Mendoza, however, argues for another reading of the sentencing proceeding. In his view, the district court reasoned that while the indecent liberties conviction did not require such a lengthy sentence, it could not deviate from the Guide lines unless some specifically authorized basis for a departure or variance allowed it to do so. Under Rita, of course, this would not be permissible. And after fully examining the district court’s discussion, this second reading seems at least as plausible to us as the first.
The comments to which Mendoza objects were not a “mere passing reference,” somewhere in the middle of the sentencing discussion. Sayad, 589 F.3d at 1118 n. 3 (citation and internal quotation marks omitted). They came at the very out set, framing the entirety of the district court’s explanation. And the words the court used were emphatic: the court declared that it was “obligated” to impose a Guidelines sentence “unless I find a reason for a departure from those guidelines, or a variance based on 18 U.S.C. § 3553.” Furthermore, the court pronounced a Guidelines sentence even though it had “not agreed with” the range recommended by the Guidelines. Taken together, the language and context of these statements convince us that Mendoza’s objection cannot be dismissed simply as hyper-sensitive second-guessing of the proceedings below.

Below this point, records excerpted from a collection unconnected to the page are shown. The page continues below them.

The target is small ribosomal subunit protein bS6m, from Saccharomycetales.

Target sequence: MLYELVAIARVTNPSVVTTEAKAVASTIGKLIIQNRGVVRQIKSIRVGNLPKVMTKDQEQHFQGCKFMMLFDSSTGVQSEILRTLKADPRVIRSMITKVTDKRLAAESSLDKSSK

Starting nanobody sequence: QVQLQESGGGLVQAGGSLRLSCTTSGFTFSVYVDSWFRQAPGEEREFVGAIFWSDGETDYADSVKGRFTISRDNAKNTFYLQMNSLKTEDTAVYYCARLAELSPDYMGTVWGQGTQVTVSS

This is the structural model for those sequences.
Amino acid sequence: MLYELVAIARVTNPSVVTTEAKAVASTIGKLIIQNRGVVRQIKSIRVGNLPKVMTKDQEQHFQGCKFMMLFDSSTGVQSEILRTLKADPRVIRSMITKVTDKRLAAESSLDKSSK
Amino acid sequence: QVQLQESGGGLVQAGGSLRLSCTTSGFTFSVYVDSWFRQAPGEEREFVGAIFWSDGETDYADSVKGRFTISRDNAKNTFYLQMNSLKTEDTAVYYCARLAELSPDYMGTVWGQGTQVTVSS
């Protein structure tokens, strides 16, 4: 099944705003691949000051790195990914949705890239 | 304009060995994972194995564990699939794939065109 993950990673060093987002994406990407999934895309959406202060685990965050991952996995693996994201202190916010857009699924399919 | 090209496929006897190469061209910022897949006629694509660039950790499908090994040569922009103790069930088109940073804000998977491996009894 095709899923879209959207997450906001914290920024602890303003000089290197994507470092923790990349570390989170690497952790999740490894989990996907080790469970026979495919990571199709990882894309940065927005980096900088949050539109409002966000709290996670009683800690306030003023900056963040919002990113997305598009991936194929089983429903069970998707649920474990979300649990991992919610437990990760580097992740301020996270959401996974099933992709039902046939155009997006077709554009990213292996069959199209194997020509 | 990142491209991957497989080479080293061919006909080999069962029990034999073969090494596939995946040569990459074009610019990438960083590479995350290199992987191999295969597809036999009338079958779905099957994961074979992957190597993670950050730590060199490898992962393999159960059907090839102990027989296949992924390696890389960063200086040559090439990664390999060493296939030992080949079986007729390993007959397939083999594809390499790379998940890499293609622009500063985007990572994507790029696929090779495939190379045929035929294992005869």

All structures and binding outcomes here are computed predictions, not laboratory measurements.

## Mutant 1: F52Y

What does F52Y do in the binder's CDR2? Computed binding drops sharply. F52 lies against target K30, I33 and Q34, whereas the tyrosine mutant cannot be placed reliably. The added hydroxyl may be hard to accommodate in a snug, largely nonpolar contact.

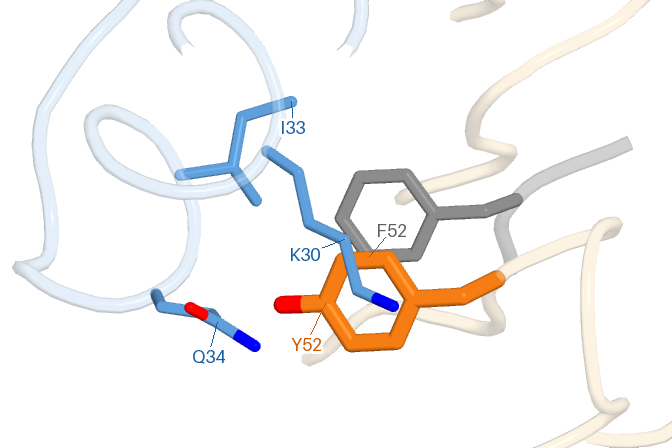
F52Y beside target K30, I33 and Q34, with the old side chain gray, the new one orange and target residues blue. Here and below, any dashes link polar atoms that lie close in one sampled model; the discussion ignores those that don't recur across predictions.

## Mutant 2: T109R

Our review of the district court’s comments leads us to believe that the district court accorded the Guidelines a quasi-mandatory effect, and that is impermissible under Rita. We are acutely conscious of the need to avoid overburdening district courts and ordering pointless remands, and we are compelled to re-emphasize that procedural remands do not carry some hidden appellate message of substantive unreasonableness. But there is a serious possibility the district court felt it was under an obligation to impose a Guidelines sentence, and we believe the prudent course is to remand this case to ensure that Mendoza’s sentence, whatever it may ultimately be, is procedurally sound. In reviewing a sentencing determination, “an appellate court may not guess at the dis*220trict court’s rationale,” Carter, 564 F.3d at 329, and we are left only to speculate as to whether the sentence herein was imposed as a matter of obligation or as an exercise of judgment.
V.
For the foregoing reasons, we vacate Mendoza’s sentence and remand for re-sentencing.